To characterise patterns in judgement adjustments (i.e. the extent to which people shift their judgement towards “good” or “bad” after learning the contextual information) across parametrically modulated contextualised actions, and to identify main components of variability in these patterns, we again performed fPCA. Similar to analyses of context-present judgements, we specified a 9th order B-spline system with 5 interior knots equally spaced over the interval [− 10, 10]. For each participant we computed judgement adjustment by subtracting the initial context-absent judgement from the final context-present judgement and computed the median judgement adjustment for each magnitude of Decision-makers’ sharing relative to the Receiver (− 10 to 10). We fitted the defined spline system to the median data, and the resulting splines depicted the shift in judgements (ranging from bad to good) for the context-present judgement relative to the context-absent judgement. We performed fPCA with varimax rotation, as described above.

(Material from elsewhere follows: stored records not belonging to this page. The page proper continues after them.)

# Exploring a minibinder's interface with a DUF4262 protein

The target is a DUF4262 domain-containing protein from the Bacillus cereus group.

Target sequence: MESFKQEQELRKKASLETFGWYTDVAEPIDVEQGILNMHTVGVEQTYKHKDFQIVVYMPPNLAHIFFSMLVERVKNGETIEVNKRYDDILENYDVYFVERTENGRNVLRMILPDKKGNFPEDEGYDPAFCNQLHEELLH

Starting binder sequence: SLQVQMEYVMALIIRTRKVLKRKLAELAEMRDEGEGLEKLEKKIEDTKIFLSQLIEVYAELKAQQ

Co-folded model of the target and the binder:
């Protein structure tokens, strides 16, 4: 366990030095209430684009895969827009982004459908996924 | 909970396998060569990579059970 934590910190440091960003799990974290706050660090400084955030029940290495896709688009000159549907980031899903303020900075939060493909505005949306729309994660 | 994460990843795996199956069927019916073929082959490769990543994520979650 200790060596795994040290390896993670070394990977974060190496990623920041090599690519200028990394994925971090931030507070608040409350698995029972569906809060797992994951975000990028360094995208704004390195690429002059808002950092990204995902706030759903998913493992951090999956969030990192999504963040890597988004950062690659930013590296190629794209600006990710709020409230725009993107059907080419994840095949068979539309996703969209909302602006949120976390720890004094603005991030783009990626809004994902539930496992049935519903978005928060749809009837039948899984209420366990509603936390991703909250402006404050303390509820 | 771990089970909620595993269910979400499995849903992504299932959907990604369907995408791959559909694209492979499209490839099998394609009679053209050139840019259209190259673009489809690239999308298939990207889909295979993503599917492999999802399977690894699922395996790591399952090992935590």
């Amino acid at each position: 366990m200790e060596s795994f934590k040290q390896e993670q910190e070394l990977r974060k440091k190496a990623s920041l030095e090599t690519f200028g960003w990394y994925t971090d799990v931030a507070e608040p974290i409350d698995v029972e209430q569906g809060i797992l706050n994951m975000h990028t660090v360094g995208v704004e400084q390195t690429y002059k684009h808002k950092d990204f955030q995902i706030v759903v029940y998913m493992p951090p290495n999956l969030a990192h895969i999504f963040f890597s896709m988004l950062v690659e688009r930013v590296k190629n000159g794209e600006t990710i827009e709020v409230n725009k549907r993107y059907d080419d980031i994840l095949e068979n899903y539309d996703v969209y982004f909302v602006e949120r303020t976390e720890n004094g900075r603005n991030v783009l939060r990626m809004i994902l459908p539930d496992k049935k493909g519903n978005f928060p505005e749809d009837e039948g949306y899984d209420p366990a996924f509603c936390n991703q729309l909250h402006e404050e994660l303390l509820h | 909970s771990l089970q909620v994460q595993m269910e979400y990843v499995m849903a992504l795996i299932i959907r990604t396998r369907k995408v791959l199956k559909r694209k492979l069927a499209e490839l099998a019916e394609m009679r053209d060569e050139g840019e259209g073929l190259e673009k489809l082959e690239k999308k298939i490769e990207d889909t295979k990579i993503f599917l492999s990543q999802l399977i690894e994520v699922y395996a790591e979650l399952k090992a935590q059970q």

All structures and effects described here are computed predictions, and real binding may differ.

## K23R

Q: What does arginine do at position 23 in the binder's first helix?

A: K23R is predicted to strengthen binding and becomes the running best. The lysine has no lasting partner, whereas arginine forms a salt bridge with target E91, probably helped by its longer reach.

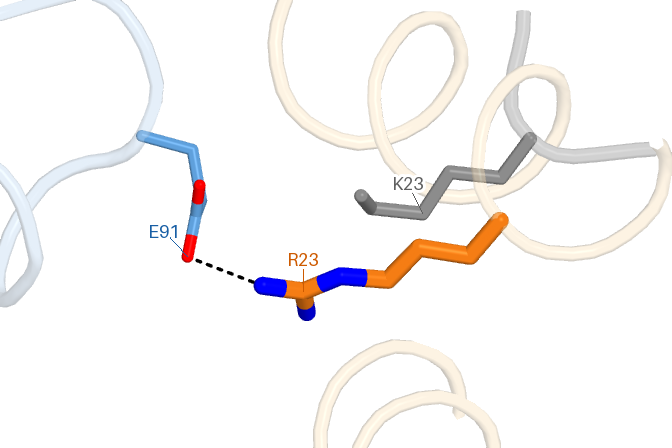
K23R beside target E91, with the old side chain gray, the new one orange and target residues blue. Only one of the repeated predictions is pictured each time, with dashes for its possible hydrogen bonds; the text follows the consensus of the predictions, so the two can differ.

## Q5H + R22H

Quantifying the extent of decision adjustments

Our first aim was to assess whether and to what degree individuals adjusted their judgements. To do so, we derived two simple measures of adjustment for each participant. The first measure was the average absolute adjustment. This measure was calculated as the absolute difference between context-absent and context-present judgements for every trial. This difference was expressed as a percentage of the total scale length, averaged across trials, resulting in the measure of average absolute adjustment for each participant. The second measure was the percentage of trials in which adjustment resulted in a change in judgement valence—i.e., changes in judgements from the left to the right side of the scale, or vice versa. We calculated the means of these two measures within our sample and estimated the corresponding 95% confidence intervals.

Correlation analyses

The second aim was to examine whether updating is characterised by systematic shifts between pairs of context-independent and context-dependent norms. First, to investigate the relation between context-independent and context-dependent norms, we correlated our measures of importance of specific norms across context-absent and context-present judgements. These analyses captured the relationships between individual differences in context-absent and context-present judgements, treating these two judgements as independent from each-other. As such, these analyses tested whether people who used one norm in context-absent judgements tended to employ another specific norm in context-present judgements. To study individual differences in trial-wise adjustment dynamics, we also calculated the level of adjustment by subtracting the context-absent judgement from the context-present judgement on each trial. As described above, we characterised the individual variation in patterns of context-present adjustment across a continuous range of actions and contexts, using fPCA. To investigate norm shifts across trials—i.e. whether people who used one norm in context-absent judgment tended to adjust their decisions in a particular way in response to contextual information, we correlated the respective principle component scores of context-absent judgements and adjustments.